Había una vez, en un lejano planeta llamado Juguetón, un pequeño marciano llamado Zorblax. Tenía la piel verde brillante y unos enormes ojos azules que destellaban de curiosidad. A Zorblax le encantaba jugar y hacer travesuras con sus amigos, los juguetes voladores y los peluches saltarines. Cada día, se aventuraba a explorar nuevos rincones de su planeta, buscando diversión y sorpresas.
Un día, mientras Zorblax jugaba cerca de un lago de burbujas de colores, encontró un misterioso cofre semienterrado en la arena. Al abrirlo, descubrió un montón de juguetes mágicos que podían cobrar vida. Emocionado, decidió compartir su hallazgo con sus amigos del planeta. Juntos, comenzaron a jugar con los nuevos juguetes, y Zorblax se convirtió en el líder de un espectáculo de saltos y risas.
Sin embargo, la alegría de Zorblax no duró mucho. Un juguete travieso llamado Pinguinito comenzó a hacer travesuras y a desordenar todo a su alrededor. Los peluches se asustaron y los juguetes voladores comenzaron a chocar entre sí. Zorblax, aunque divertido al principio, se dio cuenta de que necesitaban organizarse para que todos pudieran disfrutar de la diversión.

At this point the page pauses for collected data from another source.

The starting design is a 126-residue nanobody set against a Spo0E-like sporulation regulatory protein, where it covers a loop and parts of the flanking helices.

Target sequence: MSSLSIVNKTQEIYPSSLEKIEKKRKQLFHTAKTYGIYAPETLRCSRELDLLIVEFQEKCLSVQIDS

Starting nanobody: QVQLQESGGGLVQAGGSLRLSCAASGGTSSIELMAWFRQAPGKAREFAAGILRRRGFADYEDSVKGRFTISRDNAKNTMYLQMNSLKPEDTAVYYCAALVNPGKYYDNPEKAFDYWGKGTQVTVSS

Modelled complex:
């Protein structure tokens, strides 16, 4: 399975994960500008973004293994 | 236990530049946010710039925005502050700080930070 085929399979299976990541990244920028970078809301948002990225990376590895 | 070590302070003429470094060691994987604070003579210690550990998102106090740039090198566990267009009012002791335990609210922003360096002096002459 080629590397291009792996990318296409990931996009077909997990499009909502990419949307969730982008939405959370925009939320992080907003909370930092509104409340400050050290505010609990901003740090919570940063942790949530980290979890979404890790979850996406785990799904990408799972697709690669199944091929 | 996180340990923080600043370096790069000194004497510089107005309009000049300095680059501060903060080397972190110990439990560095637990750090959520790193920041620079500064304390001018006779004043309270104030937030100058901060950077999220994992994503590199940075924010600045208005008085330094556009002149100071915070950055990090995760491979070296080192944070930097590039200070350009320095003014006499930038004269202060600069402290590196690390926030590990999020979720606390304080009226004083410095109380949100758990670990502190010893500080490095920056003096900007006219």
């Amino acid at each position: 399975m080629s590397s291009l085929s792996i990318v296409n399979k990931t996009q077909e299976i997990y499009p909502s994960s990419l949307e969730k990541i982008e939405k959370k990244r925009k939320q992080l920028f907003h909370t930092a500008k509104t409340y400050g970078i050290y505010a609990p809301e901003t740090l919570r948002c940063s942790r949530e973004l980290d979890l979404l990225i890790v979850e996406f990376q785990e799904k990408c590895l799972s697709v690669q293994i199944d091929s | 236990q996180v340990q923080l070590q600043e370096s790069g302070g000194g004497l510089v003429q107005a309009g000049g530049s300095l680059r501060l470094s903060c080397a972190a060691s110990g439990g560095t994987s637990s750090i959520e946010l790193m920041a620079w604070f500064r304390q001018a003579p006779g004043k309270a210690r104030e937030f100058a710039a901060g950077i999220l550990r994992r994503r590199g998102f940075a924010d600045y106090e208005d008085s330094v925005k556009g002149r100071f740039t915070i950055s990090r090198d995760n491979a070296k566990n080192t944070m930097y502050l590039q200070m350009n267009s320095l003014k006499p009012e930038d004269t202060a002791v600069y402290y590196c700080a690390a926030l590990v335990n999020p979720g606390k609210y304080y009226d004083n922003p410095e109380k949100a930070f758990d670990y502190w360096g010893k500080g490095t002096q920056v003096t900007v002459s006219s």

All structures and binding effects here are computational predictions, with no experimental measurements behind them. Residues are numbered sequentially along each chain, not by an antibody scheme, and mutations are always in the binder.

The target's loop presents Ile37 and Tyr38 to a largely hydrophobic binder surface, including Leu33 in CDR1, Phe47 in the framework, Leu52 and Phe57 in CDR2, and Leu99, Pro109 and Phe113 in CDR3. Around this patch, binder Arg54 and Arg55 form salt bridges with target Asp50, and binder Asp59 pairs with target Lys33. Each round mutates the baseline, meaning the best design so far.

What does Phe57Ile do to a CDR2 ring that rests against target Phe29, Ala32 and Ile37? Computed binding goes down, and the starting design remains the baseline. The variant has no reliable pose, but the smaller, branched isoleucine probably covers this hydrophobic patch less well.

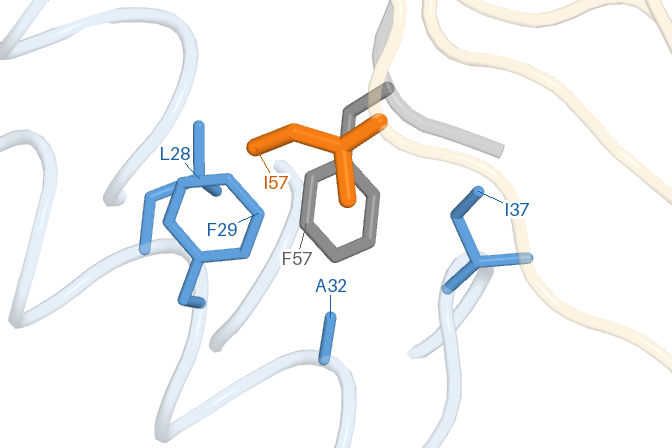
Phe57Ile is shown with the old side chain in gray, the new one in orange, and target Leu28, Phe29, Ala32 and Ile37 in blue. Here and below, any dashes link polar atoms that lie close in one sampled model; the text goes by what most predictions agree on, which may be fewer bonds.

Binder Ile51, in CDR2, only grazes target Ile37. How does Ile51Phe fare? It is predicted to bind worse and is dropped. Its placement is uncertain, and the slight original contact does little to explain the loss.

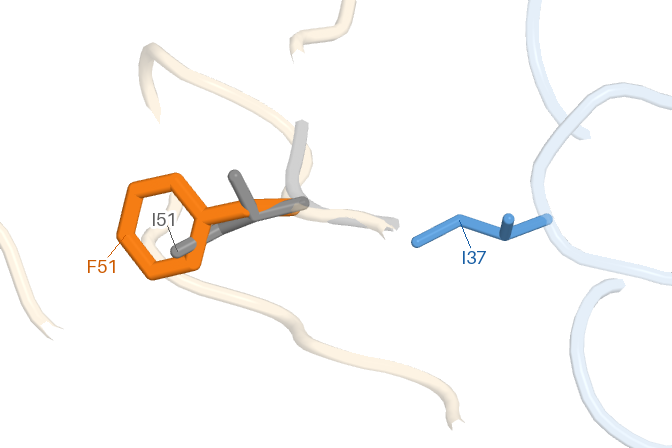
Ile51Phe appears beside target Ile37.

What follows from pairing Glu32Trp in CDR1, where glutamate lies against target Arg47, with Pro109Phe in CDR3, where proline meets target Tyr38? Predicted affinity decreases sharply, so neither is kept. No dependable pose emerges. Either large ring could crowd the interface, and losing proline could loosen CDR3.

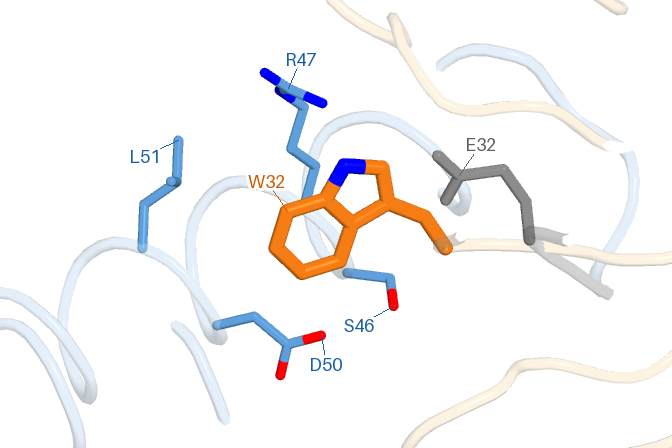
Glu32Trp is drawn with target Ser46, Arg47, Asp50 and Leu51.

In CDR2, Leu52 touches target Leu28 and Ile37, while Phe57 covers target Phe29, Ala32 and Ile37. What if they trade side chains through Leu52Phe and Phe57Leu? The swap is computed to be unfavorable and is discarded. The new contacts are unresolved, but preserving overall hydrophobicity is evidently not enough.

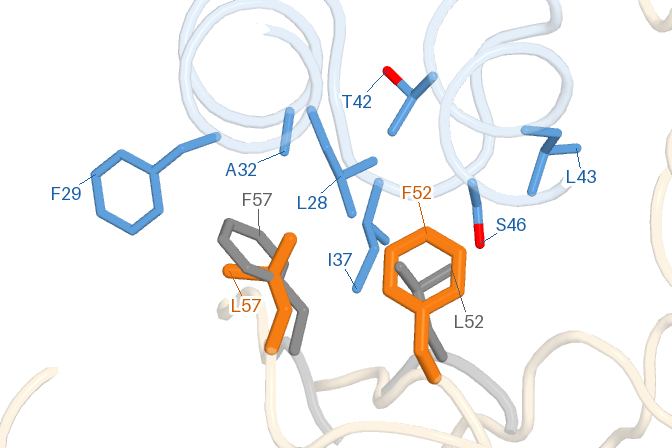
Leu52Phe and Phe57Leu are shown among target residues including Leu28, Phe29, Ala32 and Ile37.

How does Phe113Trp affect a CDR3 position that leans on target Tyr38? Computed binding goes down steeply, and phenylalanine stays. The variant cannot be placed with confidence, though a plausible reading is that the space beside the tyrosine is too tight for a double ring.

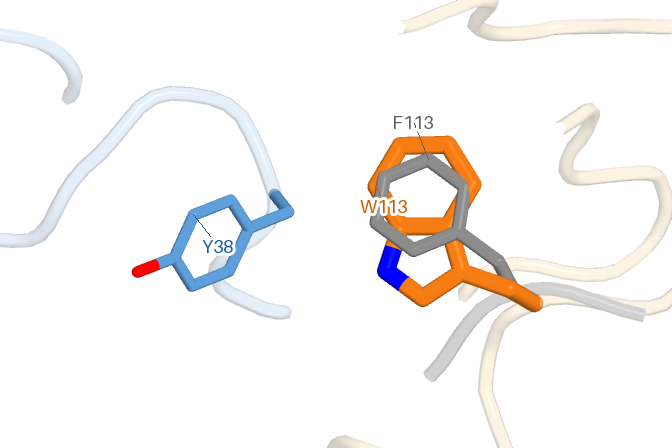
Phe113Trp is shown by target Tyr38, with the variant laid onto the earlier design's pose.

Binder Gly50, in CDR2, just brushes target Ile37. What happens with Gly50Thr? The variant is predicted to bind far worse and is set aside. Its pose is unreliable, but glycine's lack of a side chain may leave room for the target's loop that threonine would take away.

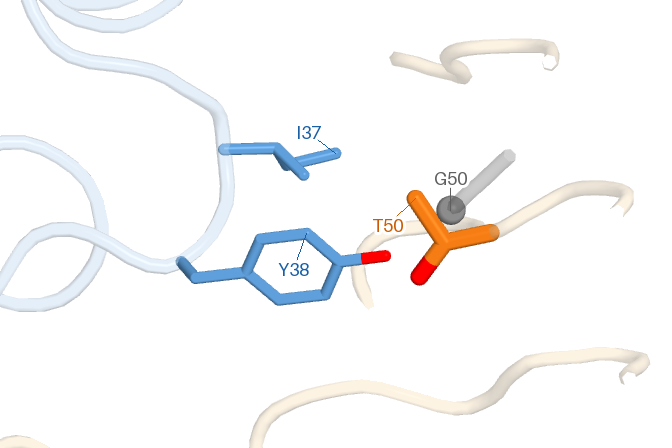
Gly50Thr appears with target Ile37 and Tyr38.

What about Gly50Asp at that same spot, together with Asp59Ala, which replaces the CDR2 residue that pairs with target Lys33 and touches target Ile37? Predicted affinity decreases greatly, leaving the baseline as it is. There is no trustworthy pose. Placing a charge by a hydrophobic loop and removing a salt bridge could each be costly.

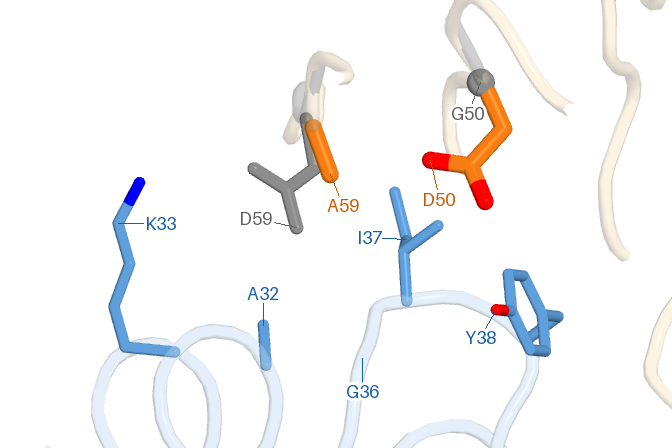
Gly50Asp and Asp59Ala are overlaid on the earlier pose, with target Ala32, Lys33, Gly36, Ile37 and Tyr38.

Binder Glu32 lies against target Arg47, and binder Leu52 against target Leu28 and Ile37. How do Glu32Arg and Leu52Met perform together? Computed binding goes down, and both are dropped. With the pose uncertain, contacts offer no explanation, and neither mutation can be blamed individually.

Con su ingenio, Zorblax ideó un plan. Reunió a todos sus amigos y les explicó cómo podían jugar juntos sin que nadie se sintiera abrumado. Así, crearon un emocionante juego en el que cada juguete tenía su propio turno. Al final del día, rieron y bailaron bajo las estrellas, agradeciendo a Zorblax por sus habilidades de liderazgo. Desde entonces, Zorblax no solo fue conocido como el marciano juguetón, sino también como el mejor amigo que siempre sabía cómo reunir a todos en una gran aventura.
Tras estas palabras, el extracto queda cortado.